--- PROVIDED INFORMATION ---
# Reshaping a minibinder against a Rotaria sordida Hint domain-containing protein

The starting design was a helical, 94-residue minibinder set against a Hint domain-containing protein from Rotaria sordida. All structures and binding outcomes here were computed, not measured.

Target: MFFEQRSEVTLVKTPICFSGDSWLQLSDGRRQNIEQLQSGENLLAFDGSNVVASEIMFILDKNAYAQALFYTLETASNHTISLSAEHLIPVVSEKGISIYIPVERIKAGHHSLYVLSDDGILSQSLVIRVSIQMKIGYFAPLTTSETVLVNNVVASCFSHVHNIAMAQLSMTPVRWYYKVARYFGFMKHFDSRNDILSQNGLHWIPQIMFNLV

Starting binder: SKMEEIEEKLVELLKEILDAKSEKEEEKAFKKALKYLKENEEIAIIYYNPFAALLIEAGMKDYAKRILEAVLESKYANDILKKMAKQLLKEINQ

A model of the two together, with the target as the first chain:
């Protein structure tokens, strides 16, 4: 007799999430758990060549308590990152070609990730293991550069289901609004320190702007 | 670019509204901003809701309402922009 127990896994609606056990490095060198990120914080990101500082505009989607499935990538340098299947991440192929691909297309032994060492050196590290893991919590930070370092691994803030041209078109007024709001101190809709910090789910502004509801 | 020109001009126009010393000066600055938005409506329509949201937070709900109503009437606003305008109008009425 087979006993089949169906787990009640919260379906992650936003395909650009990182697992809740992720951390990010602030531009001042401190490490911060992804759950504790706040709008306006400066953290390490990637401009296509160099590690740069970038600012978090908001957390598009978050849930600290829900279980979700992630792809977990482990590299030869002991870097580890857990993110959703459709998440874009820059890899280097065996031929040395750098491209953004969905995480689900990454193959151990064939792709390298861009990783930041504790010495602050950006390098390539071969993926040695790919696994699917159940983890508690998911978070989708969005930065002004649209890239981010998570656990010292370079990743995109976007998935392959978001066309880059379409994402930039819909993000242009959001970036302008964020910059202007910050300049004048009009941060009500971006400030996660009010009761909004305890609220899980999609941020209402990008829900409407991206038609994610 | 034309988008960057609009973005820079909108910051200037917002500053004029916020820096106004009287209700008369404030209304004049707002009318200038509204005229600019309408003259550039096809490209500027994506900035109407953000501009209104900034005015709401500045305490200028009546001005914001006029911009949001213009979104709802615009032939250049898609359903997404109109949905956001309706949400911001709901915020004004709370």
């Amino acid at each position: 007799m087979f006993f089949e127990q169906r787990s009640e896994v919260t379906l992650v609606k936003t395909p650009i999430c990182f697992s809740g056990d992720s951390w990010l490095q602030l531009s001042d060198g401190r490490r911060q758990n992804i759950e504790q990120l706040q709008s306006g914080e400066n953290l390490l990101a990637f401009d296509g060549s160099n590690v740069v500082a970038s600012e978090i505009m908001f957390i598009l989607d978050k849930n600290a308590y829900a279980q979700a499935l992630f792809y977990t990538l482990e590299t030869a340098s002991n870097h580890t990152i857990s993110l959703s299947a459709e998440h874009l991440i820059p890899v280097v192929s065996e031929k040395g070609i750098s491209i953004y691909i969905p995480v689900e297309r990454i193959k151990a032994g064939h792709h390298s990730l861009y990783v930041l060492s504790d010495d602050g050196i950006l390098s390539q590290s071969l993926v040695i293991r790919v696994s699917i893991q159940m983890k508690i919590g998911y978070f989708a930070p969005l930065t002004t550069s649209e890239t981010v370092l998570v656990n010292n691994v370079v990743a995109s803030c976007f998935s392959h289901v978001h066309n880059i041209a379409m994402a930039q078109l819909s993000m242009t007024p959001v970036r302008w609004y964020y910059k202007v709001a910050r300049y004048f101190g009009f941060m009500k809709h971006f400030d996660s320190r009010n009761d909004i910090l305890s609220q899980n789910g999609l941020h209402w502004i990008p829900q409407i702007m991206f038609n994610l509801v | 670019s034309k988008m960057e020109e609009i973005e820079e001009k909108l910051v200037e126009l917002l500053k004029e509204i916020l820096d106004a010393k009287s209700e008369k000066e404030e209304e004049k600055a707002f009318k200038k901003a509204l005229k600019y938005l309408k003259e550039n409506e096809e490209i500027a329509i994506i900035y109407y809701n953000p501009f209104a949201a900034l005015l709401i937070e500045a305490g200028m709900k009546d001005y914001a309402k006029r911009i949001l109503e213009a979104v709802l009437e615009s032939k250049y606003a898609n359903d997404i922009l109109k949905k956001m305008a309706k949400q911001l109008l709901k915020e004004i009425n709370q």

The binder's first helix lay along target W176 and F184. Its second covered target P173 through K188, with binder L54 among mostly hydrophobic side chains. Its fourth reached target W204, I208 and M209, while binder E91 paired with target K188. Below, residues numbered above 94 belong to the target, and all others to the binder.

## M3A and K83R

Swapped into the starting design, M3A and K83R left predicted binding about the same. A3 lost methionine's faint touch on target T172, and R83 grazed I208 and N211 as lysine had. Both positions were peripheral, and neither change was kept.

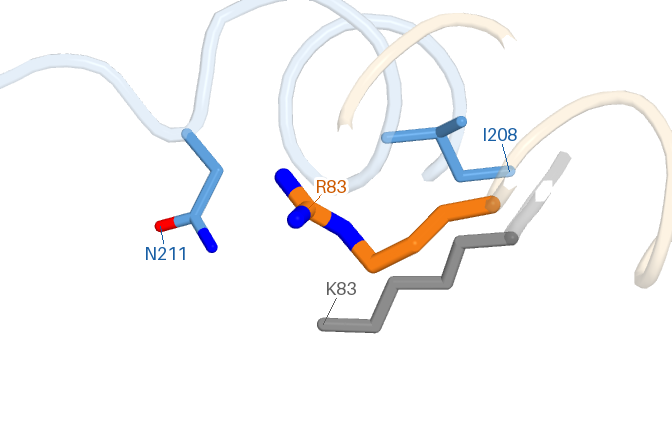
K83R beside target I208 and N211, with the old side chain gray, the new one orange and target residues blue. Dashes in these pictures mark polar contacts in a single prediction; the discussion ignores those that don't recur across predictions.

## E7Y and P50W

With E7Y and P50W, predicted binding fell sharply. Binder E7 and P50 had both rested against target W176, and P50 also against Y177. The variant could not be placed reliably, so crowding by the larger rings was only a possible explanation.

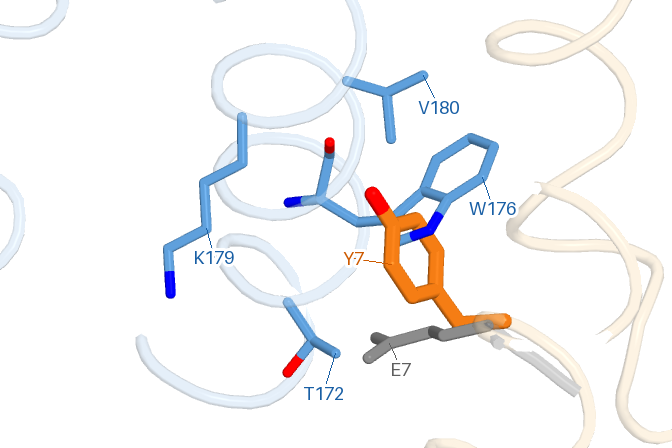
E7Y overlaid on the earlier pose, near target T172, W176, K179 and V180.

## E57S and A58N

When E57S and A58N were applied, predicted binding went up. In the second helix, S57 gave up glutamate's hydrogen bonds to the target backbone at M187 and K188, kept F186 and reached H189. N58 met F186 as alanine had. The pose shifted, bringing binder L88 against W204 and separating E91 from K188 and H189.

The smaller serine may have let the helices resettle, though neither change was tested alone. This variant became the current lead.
---
--- PROVIDED INFORMATION ---
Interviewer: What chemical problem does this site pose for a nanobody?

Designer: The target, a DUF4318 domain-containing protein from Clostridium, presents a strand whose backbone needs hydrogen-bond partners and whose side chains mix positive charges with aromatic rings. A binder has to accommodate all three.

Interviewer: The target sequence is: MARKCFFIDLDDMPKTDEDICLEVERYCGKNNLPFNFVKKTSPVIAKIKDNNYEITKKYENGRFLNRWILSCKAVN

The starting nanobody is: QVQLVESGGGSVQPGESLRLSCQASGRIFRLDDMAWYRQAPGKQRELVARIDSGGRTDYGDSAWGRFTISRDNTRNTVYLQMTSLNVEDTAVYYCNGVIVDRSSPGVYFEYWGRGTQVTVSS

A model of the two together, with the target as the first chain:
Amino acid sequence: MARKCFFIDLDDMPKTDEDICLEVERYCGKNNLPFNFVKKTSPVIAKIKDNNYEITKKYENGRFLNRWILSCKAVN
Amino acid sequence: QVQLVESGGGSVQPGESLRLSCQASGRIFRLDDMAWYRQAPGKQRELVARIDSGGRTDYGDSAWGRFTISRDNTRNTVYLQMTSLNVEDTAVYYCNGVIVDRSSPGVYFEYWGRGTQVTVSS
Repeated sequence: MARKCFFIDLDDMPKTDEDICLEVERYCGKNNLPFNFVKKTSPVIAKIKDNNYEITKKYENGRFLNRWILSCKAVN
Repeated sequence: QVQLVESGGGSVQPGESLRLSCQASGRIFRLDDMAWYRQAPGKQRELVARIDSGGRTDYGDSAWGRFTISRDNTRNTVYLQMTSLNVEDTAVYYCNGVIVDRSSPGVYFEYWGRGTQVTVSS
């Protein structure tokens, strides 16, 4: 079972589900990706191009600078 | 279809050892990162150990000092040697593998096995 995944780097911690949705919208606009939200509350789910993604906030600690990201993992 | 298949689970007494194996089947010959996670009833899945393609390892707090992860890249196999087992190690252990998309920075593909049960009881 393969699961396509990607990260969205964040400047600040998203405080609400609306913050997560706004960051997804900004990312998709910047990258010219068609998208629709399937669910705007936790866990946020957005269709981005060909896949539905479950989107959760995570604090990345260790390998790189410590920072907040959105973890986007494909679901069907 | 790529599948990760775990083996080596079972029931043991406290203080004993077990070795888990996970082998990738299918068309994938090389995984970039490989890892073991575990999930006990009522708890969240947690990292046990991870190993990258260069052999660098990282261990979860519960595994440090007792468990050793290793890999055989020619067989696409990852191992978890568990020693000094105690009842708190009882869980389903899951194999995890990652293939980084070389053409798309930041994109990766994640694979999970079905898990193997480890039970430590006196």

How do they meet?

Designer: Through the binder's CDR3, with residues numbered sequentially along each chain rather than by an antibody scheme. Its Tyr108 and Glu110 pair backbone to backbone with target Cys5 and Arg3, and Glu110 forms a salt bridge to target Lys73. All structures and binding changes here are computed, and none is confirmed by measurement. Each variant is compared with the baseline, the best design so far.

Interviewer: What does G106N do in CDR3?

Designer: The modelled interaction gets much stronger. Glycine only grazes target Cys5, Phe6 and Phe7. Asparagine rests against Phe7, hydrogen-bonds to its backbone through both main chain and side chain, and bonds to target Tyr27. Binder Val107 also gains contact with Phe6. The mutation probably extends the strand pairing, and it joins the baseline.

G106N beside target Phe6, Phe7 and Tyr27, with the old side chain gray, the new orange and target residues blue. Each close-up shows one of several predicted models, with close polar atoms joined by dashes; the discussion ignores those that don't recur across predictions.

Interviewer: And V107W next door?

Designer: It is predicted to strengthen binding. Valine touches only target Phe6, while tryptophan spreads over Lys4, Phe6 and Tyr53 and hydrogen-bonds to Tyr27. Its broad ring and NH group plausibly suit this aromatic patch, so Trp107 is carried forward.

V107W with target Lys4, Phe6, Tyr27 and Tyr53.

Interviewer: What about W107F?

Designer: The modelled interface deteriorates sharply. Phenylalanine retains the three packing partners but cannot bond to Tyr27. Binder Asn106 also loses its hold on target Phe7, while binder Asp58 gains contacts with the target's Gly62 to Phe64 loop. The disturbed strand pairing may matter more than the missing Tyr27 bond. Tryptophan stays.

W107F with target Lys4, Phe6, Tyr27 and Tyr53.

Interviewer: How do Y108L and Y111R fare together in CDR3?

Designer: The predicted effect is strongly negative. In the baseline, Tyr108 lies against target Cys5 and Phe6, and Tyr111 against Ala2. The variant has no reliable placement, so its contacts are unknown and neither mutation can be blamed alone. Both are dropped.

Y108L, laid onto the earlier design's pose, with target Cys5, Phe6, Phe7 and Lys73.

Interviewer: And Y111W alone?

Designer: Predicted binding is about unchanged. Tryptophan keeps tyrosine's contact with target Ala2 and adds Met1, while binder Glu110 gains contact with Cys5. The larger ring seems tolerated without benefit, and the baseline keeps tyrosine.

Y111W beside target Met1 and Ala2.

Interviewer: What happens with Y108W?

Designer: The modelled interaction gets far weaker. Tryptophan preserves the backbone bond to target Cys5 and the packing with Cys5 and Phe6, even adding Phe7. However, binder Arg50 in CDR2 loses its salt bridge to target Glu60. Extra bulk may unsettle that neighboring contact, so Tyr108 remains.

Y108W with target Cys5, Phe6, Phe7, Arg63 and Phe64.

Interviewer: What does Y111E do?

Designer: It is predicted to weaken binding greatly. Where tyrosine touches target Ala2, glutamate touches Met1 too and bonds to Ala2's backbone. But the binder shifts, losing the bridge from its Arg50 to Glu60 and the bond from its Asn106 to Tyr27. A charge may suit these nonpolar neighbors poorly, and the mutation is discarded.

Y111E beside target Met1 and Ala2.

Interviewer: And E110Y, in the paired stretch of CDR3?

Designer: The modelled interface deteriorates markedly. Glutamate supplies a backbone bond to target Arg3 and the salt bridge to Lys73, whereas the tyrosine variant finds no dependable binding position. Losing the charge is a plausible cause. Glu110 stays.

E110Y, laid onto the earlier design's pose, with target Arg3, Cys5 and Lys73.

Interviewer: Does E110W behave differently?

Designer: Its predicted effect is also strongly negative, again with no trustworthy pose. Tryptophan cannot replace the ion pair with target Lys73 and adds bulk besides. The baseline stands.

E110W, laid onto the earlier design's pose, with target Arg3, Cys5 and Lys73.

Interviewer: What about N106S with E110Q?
---
### ASSIGNED TASK
Pick from the records each line that contains the word "interaction" and show it.

### WRITTEN SOLUTION
Designer: The modelled interaction gets much stronger. Glycine only grazes target Cys5, Phe6 and Phe7. Asparagine rests against Phe7, hydrogen-bonds to its backbone through both main chain and side chain, and bonds to target Tyr27. Binder Val107 also gains contact with Phe6. The mutation probably extends the strand pairing, and it joins the baseline.
Designer: The modelled interaction gets far weaker. Tryptophan preserves the backbone bond to target Cys5 and the packing with Cys5 and Phe6, even adding Phe7. However, binder Arg50 in CDR2 loses its salt bridge to target Glu60. Extra bulk may unsettle that neighboring contact, so Tyr108 remains.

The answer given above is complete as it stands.